针对电气互联综合能源系统中不确定因素对运行调度带来的风险问题,提出一种考虑新能源负荷双重不确定性的电气互联综合能源系统分布鲁棒优化调度模型。以系统运行总成本最小为目标函数,建立电气互联综合能源系统随机规划模型,采用矩不确定分布鲁棒优化方法(DRO-MU),构建风电出力和电力负荷的矩不确定集合,在源荷双重不确定集合下将随机规划模型转化为矩不确定分布鲁棒优化模型,通过拉格朗日对偶原理将鲁棒模型转化为确定性的半正定规划模型进行求解。仿真结果表明,与不考虑或仅考虑新能源、负荷不确定性相比,考虑源荷双重不确定性的DRO-MU模型运行成本有所增加,但方案降低了不确定性因素给系统运行带来的风险,且更加符合实际。与随机优化方法和传统鲁棒方法相比,DRO-MU方法既保证了调度策略的鲁棒性,又克服了其过于保守的问题;随着源荷矩不确定集范围的增大,系统运行成本增加,通过合理设置二者矩不确定集范围,实现系统经济性与鲁棒性的平衡。

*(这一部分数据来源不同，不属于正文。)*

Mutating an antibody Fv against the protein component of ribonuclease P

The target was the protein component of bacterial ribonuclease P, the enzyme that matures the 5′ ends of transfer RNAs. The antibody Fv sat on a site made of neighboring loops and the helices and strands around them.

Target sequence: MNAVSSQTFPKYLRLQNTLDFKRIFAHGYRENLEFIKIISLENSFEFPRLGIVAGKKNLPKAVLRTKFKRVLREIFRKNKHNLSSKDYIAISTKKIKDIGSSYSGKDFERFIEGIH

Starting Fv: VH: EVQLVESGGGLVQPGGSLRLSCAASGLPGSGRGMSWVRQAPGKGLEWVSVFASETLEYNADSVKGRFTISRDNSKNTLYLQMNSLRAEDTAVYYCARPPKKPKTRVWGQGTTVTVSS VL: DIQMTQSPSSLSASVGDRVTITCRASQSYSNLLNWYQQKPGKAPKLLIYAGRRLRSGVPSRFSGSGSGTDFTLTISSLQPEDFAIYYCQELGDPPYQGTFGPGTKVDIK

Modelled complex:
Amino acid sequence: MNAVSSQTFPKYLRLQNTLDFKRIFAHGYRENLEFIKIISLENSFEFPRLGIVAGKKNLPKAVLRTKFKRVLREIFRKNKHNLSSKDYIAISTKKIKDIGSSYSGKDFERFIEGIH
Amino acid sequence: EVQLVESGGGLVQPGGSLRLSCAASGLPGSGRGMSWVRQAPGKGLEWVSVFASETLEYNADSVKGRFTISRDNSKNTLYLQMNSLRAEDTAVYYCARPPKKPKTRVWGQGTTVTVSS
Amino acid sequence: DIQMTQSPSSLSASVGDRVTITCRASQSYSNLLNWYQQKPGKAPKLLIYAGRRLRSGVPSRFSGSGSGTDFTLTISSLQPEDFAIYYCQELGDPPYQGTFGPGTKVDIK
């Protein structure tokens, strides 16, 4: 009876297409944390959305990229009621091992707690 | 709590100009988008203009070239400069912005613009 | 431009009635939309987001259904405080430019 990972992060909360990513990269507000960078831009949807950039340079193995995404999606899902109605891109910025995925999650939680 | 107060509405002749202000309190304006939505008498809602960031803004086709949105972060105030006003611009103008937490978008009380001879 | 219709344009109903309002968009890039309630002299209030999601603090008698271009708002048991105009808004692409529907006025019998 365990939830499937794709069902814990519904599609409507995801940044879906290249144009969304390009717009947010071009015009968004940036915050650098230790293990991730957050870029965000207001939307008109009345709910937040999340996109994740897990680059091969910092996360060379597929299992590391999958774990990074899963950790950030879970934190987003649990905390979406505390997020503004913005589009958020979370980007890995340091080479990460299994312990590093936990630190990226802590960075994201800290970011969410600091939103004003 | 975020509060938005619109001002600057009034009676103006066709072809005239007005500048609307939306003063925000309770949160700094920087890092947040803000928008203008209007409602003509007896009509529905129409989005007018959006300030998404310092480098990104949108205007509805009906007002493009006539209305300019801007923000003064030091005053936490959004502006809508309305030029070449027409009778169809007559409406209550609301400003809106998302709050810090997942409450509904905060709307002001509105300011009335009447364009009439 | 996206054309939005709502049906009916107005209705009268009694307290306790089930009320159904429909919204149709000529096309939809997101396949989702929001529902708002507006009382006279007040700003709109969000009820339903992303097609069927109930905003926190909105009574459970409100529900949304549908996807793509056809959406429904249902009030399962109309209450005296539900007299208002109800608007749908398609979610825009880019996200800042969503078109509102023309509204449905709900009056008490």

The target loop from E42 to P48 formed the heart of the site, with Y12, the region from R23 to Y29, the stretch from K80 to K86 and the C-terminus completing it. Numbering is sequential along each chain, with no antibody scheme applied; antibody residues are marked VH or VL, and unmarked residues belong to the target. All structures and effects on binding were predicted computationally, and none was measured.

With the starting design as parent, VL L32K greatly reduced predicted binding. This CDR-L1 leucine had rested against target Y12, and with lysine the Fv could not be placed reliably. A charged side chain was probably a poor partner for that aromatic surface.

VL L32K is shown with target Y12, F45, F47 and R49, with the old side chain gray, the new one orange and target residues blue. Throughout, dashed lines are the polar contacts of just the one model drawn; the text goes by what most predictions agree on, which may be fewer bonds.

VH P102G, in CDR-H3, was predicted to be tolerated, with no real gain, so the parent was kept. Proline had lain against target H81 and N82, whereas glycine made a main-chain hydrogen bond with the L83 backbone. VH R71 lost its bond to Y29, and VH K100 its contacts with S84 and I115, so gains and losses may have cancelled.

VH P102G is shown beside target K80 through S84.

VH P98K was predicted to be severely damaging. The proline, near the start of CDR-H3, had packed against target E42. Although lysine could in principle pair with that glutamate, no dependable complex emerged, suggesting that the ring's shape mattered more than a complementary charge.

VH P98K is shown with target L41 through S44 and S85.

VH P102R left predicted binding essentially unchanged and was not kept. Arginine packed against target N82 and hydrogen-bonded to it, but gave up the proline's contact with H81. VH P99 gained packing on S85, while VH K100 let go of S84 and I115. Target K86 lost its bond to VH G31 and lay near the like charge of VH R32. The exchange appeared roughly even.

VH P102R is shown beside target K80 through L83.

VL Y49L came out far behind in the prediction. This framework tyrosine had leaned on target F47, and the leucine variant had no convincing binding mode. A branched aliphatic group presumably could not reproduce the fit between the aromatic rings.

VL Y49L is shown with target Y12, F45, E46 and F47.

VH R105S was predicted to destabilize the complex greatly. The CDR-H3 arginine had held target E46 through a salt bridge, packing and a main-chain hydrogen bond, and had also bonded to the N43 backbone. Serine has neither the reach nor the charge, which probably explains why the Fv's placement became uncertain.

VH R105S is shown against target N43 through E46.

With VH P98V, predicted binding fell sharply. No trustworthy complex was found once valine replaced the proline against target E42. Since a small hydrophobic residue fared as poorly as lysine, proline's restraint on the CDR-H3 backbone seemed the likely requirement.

Robust Optimal Scheduling of Power-Gas Interconnected Integrated Energy System with Double Uncertainty of Source and Load

Aiming at the risk of uncertainties to operation and scheduling of the electric-gas interconnected integrated energy system, a robust optimal scheduling model for this system is proposed by considering double uncertainties of new energy and load. A stochastic programming model for the integrated energy system with Electricity-Gas interconnection is established with the total minimal operating cost as the objective function. The moment uncertainty distributed robust optimization method (DRO-MU) is used to construct the uncertainty set of wind power output and load. Under the source-load double uncertainty set, the stochastic programming model is transformed into a moment-indeterminate distributed robust optimization model, which is transformed into a deterministic semi-definite programming model by Lagrangian duality principle. The simulation results show that the operating cost obtained by using the DRO-MU model considering the dual uncertainty of source and load is increased compared without considering new energy or load uncertainty. However, the new scheme reduces the operation risk brought by uncertainties, and is more realistic. Compared with the stochastic optimization method and the traditional robust method, the DRO-MU method not only ensures the robustness of the scheduling strategy, but also overcomes its overly conservative problem. As the range of source-load moment uncertainties increases, the system operation cost increases. By setting the range of source-load moment uncertainties reasonably, the system economy and robustness can be balanced.